Mr. Sharpe points out that some of the ZIP codes in which the wealthy appear not to be giving to charity may simply have a large population of residents for whom it makes no sense to itemize deductions—and that turns out to be the case in Langdon.
Carol Hart, executive director of the Northern Lights Arts Council, in Langdon, says she’s had little trouble raising money. The arts council operates a nonprofit movie theater—the only theater within a 65-mile radius—and in May 2011 the council advertised that the theater would have to close if it didn’t raise enough money to buy a digital projector.

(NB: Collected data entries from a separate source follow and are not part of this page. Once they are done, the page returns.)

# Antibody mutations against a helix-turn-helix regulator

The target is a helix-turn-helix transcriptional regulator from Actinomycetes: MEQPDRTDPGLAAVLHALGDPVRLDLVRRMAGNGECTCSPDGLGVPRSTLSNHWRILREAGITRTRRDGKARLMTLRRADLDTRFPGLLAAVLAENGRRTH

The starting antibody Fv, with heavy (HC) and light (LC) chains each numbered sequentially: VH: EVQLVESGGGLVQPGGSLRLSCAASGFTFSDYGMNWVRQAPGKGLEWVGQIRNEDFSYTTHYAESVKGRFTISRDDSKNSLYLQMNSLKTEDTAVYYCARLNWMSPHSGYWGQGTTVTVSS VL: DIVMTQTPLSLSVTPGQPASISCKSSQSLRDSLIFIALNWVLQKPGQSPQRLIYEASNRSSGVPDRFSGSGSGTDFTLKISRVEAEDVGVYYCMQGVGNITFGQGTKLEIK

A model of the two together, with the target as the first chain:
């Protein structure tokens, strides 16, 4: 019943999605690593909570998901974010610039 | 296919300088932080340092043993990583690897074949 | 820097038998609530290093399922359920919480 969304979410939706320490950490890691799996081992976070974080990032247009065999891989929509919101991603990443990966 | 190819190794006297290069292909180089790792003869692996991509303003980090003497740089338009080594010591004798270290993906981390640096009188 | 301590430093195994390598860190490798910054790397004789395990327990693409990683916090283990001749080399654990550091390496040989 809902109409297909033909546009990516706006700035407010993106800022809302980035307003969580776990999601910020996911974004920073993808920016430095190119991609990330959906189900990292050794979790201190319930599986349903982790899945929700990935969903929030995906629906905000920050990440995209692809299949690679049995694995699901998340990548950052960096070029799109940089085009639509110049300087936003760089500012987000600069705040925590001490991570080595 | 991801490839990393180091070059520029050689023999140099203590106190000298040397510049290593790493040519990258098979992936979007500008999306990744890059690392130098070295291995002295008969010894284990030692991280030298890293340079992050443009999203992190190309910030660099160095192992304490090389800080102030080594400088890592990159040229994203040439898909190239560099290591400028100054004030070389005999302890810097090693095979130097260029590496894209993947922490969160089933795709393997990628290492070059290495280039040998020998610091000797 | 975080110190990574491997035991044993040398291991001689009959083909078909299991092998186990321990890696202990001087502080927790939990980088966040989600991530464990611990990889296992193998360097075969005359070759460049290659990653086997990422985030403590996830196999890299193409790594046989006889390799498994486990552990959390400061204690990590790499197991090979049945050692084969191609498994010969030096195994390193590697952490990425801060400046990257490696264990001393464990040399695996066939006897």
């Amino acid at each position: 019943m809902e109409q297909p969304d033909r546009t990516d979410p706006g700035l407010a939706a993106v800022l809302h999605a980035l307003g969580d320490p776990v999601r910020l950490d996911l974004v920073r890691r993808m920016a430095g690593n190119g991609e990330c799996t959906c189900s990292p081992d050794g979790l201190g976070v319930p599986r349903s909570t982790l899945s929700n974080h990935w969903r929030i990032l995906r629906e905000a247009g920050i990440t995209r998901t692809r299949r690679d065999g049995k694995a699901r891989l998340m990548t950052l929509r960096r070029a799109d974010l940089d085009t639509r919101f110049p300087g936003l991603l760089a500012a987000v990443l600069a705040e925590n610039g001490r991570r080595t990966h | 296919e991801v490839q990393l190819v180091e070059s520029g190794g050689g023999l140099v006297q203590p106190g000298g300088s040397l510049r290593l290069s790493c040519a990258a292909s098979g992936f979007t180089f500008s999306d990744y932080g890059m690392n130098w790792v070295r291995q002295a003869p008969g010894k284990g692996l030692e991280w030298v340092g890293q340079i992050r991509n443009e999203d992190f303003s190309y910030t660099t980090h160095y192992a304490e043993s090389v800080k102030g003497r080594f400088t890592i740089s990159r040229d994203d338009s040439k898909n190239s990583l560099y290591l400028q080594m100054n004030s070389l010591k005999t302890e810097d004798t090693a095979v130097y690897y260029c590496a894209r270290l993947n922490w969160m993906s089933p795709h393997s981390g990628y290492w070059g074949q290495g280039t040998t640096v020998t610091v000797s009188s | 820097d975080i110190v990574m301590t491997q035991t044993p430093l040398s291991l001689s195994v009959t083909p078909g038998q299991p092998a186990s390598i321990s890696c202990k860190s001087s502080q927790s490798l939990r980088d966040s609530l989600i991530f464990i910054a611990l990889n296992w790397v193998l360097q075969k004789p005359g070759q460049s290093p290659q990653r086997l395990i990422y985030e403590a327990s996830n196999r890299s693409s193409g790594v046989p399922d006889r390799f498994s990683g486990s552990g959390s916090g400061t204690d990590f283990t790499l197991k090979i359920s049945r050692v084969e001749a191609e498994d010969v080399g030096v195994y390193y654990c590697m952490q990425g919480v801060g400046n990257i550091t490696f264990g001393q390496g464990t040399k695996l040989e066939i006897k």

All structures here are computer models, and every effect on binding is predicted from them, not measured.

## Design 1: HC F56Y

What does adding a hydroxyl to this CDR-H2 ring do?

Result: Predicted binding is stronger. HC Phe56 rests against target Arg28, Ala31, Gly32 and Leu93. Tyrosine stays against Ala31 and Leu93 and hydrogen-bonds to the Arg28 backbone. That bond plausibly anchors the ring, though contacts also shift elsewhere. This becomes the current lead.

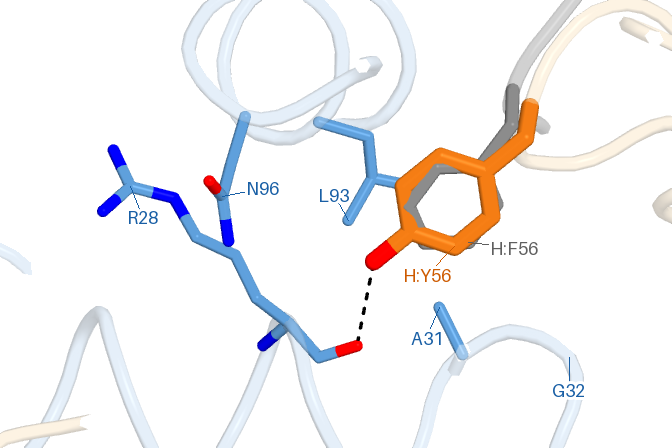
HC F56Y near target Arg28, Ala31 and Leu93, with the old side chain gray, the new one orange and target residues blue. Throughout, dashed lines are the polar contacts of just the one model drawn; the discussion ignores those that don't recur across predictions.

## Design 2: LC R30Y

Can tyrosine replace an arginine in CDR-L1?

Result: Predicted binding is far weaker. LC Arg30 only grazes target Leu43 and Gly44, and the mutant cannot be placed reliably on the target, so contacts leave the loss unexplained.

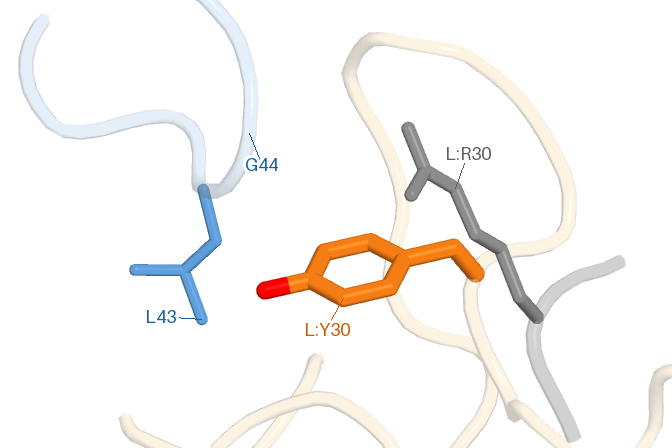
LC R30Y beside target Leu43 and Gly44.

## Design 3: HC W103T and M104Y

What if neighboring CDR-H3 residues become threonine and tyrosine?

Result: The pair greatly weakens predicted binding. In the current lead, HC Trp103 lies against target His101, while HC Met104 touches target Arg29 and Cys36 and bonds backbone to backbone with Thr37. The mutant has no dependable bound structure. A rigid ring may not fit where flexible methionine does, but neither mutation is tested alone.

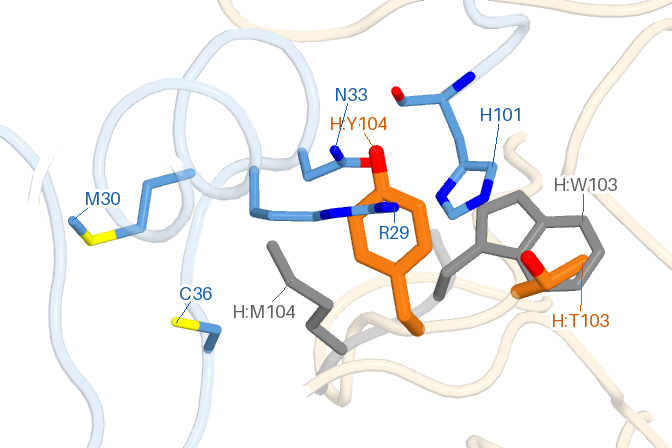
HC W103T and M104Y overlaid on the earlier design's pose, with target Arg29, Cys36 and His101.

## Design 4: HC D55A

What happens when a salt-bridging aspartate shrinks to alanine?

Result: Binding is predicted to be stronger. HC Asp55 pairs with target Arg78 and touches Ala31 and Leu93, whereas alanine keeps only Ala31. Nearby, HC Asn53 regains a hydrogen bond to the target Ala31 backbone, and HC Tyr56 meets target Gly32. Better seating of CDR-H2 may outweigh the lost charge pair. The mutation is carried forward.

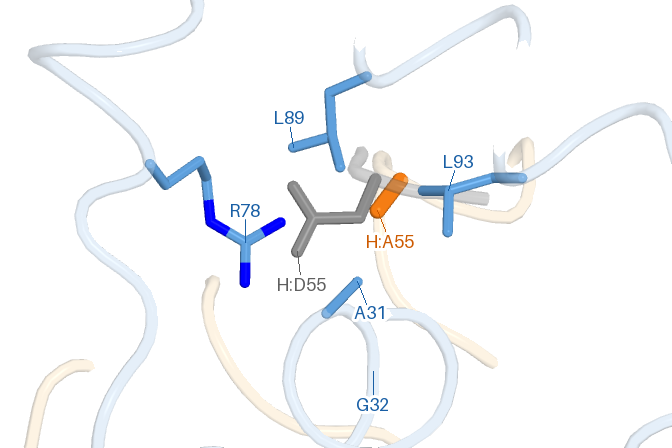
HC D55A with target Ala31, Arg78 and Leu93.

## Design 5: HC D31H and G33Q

Gifts began to flow in from individuals—two $10,000 gifts, a couple more worth $2,500—and by that September the Northern Lights Arts Council had collected $87,000, without any formal fundraising. Churches and health groups have also successfully raised money in Langdon, she says.
“We have a lot of charitable giving in our community,” Ms. Hart says.
Older Neighborhoods
For many people who itemize, the largest deductions are often mortgage interest and state income taxes. Those who don’t itemize can always take the standard deduction, now worth $11,900 for joint returns.
North Dakota has a relatively low state income tax—4.86 percent for those in the highest bracket. And Langdon is a community made up of older residents than other places (the median age is 46, nine years older than the state average) with relatively low housing costs, so many of the town’s residents may have paid off their mortgages.
Meanwhile, in some urban and suburban areas, 80 percent or more of the population rents rather than owns a home, and those taxpayers may not benefit from itemizing, either.
Says Mr. Sharpe: “I don’t think there are any places in the country where there’s a whole neighborhood of people where no one is giving to charity.”